All the way down the stairs, following the rustle and swish of her dress, the smell of her perfume, I was saying to myself, Watch it, Milly-Fox. Watch your stupid self. Don't get involved with the demimonde. You fucking well know better.
But I wasn't listening, and I knew it.
Felix
I stood on the battlements for an hour, my hands clenched around the edge or the parapet, barely feeling the cold. The stars shone heartlessly against the vast indigo drape of the sky. Below me, the lights of the Lower City were warmer, smaller—the sordid markers of the things that happened in Mélusine after dark. I did not look toward Pharaohlight.
I had hoped that I might replace the burning blackness in my mind with the simple, remote darkness of the night sky. Sometimes I could calm myself that way, but tonight the longer I stared at the sky, at its untouchable beauty, the more I wanted to hurt someone.

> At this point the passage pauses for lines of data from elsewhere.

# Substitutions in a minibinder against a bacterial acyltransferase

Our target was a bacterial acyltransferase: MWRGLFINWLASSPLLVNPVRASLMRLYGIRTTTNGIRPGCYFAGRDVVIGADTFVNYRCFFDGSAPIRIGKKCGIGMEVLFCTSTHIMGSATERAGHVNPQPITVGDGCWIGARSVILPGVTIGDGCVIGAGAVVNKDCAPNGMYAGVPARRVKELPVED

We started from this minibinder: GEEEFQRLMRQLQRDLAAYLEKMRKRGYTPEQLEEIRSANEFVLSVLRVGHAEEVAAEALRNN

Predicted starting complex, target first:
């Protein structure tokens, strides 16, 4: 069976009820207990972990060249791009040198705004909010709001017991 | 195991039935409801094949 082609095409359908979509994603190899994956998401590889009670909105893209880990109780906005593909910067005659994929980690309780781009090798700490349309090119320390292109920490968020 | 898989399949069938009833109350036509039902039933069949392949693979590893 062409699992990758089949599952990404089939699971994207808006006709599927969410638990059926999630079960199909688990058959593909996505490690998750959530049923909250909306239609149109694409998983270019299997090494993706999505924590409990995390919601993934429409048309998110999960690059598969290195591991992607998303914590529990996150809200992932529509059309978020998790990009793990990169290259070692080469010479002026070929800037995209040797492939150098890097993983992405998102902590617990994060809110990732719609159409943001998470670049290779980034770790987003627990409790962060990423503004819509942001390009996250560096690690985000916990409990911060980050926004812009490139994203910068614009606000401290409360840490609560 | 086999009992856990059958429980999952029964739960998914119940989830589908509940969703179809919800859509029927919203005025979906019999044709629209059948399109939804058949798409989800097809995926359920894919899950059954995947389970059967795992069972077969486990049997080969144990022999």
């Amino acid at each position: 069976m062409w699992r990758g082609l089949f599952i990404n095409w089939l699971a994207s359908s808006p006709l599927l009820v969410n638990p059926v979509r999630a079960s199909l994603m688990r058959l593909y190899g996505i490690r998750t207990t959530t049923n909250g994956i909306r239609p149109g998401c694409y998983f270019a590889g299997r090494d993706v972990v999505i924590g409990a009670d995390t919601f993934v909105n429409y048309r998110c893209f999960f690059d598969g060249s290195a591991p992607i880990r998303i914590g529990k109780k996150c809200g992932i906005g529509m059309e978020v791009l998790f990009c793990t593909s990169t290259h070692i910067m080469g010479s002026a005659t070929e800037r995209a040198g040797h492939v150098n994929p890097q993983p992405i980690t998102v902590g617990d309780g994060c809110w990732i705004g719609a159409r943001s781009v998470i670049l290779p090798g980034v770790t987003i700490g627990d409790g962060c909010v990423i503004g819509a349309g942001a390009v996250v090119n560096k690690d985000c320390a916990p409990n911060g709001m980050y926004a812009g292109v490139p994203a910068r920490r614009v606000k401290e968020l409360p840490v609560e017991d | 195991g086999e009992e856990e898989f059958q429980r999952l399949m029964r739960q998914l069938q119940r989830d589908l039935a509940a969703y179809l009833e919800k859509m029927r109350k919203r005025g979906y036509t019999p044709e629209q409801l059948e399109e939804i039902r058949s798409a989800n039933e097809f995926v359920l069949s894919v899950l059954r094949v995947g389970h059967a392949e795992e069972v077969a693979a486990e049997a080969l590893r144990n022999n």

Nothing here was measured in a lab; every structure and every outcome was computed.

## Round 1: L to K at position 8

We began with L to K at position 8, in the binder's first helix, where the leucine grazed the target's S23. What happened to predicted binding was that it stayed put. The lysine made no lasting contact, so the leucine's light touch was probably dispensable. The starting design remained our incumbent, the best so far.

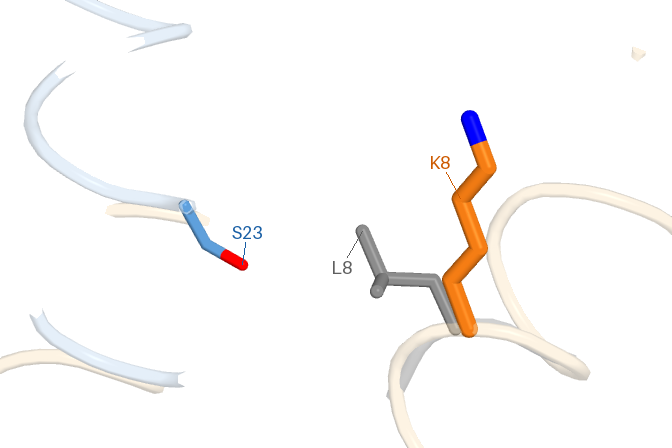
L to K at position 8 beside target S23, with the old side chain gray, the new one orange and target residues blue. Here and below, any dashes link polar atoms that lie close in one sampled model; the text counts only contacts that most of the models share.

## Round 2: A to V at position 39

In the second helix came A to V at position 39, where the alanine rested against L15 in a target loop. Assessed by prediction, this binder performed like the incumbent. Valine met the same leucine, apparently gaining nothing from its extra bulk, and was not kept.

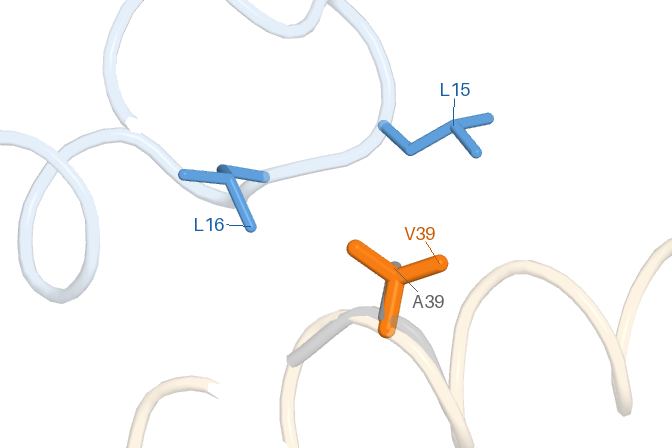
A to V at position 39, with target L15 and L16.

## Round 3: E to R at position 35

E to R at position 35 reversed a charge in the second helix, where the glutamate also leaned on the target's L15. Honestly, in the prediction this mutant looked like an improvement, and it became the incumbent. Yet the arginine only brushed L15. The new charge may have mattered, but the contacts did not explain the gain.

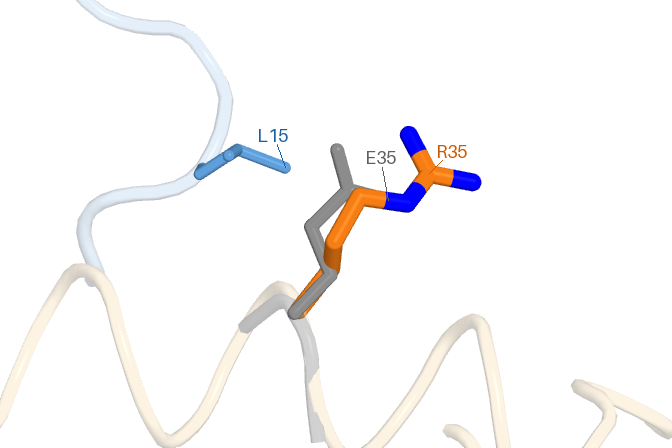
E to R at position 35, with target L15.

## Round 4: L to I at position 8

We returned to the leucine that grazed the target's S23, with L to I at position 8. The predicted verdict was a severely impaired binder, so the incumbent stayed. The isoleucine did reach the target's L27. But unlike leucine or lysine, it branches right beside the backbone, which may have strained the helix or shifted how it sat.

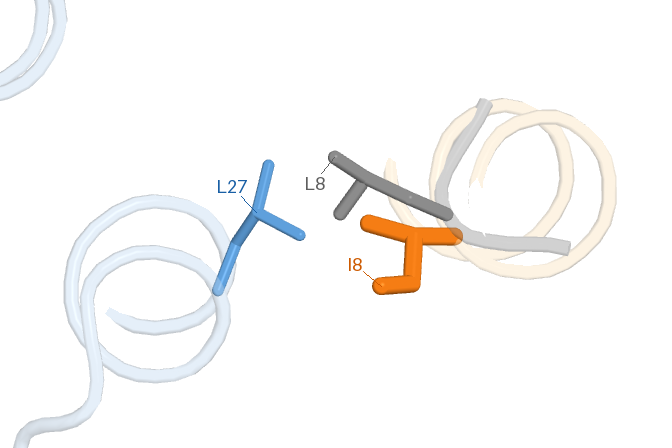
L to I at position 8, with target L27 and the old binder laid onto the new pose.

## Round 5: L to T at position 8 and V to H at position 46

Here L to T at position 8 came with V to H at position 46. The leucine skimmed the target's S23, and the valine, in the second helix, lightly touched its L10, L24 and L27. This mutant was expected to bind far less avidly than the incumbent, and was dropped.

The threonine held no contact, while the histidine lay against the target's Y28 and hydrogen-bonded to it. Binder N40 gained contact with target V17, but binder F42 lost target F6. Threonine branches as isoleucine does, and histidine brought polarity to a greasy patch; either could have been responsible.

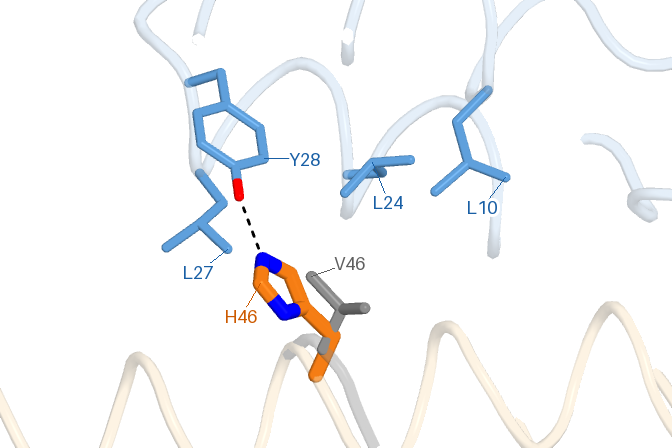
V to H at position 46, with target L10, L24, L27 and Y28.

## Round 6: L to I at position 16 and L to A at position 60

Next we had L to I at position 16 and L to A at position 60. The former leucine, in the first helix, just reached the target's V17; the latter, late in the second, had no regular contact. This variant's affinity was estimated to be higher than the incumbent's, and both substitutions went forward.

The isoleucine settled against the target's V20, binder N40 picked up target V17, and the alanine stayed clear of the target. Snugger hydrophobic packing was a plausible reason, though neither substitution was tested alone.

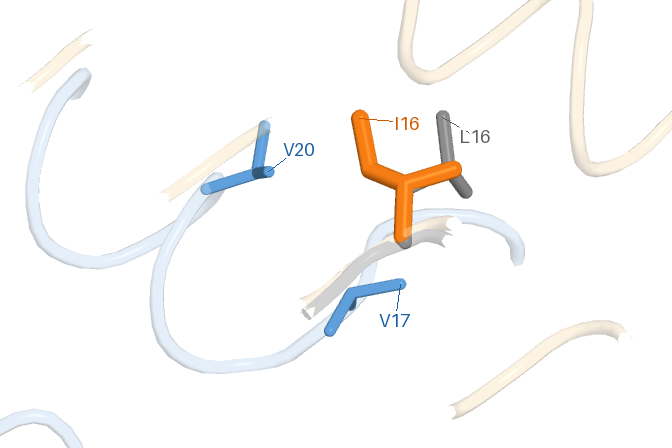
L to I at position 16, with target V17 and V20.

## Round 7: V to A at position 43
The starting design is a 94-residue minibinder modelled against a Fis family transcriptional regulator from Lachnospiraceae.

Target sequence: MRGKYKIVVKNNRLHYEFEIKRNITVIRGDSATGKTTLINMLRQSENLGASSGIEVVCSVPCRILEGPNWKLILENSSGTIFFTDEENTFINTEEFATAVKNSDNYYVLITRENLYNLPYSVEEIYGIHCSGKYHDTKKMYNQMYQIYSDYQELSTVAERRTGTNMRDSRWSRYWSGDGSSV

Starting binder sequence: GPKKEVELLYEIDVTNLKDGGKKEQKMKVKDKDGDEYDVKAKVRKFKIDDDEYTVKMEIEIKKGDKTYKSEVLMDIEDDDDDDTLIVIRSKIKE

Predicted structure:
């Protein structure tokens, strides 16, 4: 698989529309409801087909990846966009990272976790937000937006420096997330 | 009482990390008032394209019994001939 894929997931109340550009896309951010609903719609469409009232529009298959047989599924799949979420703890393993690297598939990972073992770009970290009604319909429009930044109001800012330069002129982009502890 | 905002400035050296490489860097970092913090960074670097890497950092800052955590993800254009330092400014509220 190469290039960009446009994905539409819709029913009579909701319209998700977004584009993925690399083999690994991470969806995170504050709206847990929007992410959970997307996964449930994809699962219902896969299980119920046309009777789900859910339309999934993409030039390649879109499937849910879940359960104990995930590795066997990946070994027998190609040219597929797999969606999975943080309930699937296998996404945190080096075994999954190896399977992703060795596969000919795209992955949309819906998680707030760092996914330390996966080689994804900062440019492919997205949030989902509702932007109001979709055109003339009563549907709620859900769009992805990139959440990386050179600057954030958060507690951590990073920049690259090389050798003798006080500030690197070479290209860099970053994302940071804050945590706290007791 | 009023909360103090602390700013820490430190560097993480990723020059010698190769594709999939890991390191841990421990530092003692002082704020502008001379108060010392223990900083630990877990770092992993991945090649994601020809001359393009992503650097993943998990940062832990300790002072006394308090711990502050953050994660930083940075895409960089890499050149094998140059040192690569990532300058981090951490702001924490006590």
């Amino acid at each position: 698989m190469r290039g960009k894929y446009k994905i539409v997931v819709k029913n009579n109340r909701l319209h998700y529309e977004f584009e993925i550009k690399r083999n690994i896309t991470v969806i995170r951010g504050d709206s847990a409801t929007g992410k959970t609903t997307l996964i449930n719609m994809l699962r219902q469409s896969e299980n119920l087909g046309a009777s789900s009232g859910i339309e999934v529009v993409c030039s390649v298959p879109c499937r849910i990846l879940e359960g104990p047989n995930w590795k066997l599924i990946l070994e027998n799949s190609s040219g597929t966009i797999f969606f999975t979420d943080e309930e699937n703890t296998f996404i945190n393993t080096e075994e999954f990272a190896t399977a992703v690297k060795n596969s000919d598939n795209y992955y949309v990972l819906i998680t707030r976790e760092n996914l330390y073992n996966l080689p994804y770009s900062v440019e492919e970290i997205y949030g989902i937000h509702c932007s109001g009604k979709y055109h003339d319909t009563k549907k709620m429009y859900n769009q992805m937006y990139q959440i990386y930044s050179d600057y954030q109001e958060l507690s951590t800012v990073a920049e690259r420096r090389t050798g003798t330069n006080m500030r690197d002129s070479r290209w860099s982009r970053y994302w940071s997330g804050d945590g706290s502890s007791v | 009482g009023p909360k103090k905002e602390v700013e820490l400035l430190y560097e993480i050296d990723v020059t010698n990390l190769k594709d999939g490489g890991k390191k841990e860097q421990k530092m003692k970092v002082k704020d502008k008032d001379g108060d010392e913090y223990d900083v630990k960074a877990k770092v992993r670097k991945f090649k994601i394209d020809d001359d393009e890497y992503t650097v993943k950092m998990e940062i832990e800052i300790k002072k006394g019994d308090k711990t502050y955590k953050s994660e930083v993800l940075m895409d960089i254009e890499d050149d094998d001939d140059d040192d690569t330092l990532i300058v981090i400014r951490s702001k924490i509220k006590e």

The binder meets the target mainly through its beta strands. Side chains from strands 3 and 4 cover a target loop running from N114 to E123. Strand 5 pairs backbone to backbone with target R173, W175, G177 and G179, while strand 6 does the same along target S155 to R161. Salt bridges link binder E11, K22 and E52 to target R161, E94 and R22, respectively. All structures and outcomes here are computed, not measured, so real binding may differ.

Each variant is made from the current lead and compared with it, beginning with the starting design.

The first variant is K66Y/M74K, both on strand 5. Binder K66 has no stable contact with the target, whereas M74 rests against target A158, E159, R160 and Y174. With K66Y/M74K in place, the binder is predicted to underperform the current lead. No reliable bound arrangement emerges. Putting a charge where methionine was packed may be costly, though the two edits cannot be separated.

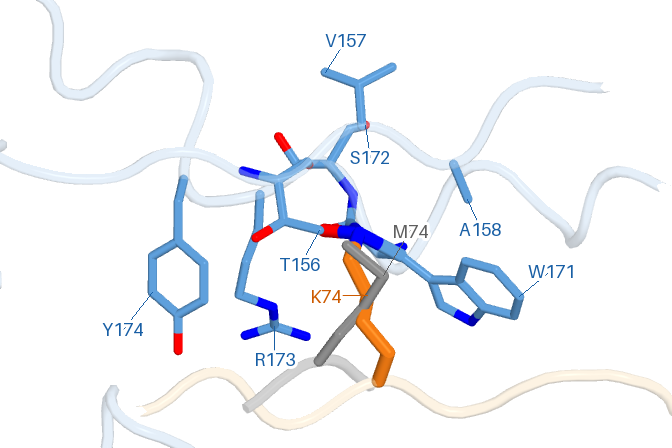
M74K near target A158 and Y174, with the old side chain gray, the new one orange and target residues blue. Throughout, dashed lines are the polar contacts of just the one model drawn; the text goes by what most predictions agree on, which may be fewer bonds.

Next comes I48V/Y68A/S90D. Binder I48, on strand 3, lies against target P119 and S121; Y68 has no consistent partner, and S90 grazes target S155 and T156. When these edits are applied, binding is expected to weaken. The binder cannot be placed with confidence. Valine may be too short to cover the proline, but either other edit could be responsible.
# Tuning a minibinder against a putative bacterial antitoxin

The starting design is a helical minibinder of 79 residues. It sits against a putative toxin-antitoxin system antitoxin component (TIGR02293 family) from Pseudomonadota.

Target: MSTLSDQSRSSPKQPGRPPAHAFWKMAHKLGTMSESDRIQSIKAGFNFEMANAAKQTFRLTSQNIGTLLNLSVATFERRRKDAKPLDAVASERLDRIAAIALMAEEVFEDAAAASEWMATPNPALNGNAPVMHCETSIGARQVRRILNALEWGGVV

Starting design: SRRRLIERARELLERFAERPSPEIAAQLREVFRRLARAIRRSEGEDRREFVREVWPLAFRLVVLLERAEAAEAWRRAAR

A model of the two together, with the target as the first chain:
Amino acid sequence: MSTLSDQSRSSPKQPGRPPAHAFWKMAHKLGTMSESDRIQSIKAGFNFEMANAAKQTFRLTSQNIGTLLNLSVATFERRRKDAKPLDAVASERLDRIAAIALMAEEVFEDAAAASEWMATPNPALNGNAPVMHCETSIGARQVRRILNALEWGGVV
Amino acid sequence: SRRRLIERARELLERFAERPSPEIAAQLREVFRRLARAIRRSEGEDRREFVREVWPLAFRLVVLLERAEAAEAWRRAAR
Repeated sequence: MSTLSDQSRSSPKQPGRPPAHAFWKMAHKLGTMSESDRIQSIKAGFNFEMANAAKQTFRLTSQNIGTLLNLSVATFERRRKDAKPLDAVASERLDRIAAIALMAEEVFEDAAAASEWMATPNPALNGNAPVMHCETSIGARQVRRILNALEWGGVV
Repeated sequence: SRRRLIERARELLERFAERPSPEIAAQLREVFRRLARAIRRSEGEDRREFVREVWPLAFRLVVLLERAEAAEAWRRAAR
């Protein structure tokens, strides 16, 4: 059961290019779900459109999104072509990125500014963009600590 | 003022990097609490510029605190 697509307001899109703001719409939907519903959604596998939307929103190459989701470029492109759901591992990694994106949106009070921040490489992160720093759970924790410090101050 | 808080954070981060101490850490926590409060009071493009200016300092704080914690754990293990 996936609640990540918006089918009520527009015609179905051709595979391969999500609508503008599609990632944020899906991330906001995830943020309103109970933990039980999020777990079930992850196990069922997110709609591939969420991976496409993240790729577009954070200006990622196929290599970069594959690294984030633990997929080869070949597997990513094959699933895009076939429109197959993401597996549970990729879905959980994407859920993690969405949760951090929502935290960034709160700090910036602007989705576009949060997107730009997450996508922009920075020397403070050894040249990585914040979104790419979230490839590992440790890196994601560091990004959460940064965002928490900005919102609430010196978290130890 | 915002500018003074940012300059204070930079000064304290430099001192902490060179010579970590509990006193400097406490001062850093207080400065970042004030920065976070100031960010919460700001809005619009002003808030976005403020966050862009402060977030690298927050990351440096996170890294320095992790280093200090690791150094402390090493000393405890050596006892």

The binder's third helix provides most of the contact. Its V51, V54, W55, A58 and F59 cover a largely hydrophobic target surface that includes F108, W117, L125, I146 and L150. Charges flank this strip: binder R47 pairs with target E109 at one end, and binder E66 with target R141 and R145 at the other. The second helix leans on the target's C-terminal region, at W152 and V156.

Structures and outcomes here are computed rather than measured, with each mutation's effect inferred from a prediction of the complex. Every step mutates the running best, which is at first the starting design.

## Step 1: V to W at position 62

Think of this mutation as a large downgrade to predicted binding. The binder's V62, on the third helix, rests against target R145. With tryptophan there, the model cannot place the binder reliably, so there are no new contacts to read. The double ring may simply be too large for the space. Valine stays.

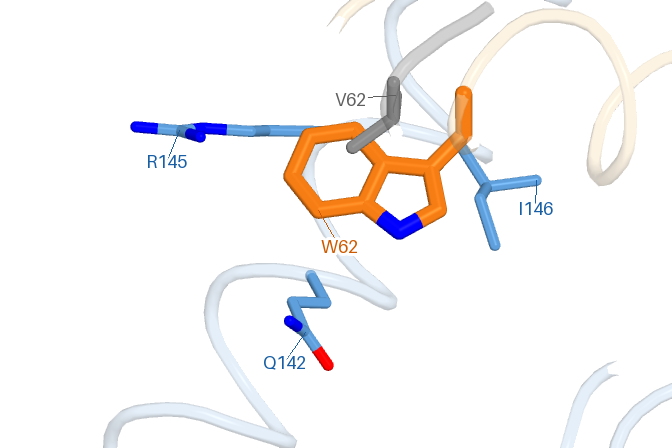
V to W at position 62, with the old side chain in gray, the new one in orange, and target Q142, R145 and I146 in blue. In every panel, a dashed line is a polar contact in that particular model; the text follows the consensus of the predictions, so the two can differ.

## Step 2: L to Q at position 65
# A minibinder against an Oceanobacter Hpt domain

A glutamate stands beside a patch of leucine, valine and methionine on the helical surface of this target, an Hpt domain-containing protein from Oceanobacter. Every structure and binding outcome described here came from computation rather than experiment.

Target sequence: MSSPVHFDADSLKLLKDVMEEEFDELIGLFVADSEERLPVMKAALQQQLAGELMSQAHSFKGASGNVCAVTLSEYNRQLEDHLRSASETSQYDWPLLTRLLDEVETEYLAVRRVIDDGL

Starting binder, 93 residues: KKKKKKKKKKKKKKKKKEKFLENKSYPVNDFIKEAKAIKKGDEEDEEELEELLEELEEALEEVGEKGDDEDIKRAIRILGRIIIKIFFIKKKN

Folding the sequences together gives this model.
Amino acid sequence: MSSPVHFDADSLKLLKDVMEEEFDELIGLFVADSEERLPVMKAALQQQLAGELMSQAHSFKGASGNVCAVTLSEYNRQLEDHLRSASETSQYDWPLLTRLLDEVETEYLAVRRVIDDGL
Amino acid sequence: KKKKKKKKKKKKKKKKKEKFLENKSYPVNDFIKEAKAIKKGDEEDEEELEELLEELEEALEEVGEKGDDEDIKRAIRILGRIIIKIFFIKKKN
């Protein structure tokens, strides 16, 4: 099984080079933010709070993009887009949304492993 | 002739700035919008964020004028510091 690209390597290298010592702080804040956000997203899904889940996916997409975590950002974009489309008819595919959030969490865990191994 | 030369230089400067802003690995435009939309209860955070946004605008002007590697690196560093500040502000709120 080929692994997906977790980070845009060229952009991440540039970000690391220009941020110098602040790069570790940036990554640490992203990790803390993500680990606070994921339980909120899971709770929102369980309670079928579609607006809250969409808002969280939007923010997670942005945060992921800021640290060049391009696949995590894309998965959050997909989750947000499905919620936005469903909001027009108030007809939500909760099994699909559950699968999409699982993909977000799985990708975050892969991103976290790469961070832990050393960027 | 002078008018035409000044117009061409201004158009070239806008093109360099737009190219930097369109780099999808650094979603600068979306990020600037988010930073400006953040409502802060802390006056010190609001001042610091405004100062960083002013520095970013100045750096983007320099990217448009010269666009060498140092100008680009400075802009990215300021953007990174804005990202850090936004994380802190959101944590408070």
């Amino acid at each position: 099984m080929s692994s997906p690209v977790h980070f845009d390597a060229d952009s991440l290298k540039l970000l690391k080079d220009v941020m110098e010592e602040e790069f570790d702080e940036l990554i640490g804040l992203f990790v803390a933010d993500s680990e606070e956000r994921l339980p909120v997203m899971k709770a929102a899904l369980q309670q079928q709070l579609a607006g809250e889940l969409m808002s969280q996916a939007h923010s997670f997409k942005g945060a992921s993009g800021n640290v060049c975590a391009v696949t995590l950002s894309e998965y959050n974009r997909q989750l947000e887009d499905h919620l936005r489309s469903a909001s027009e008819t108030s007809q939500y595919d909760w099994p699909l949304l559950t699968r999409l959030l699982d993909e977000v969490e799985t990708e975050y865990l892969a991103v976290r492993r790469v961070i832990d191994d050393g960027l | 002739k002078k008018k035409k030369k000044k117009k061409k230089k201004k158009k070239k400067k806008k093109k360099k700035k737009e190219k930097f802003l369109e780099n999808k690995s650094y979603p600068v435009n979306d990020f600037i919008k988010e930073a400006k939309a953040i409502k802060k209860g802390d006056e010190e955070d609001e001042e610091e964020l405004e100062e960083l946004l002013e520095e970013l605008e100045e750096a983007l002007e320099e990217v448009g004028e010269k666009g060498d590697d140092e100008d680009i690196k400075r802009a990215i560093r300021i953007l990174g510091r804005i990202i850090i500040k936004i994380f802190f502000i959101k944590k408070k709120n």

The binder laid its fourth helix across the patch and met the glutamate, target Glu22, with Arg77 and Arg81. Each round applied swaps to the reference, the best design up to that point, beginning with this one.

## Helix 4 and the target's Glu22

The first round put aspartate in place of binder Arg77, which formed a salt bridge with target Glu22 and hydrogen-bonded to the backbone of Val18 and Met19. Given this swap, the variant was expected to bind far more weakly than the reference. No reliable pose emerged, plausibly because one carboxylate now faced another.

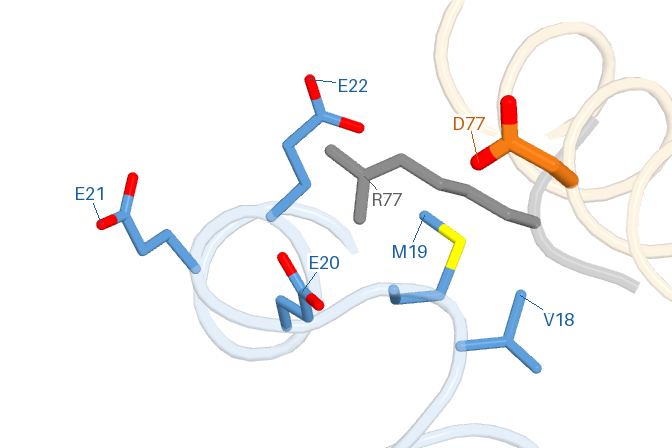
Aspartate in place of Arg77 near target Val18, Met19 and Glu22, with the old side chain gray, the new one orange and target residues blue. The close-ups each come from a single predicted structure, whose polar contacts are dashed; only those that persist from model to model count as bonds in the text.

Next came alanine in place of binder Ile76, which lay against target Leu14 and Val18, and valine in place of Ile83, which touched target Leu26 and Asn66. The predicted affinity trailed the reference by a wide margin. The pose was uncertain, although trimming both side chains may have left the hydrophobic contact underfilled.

When I opened my pocket watch and saw, by the light of the lantern I had brought up with me, that it was ten-thirty, I knew I could find a victim. I knew Shannon would have returned to our suite by now, no matter what he and Stephen had said to each other.
I stalked through the halls of the Mirador. The servants I encountered murmured, "Lord Wizard," and backed hastily against the walls. They were tempting targets, but they wouldn't give me any real satisfaction, and I passed them by. I came to our suite without meeting a single other wizard, and even through the blackness I knew that was for the best.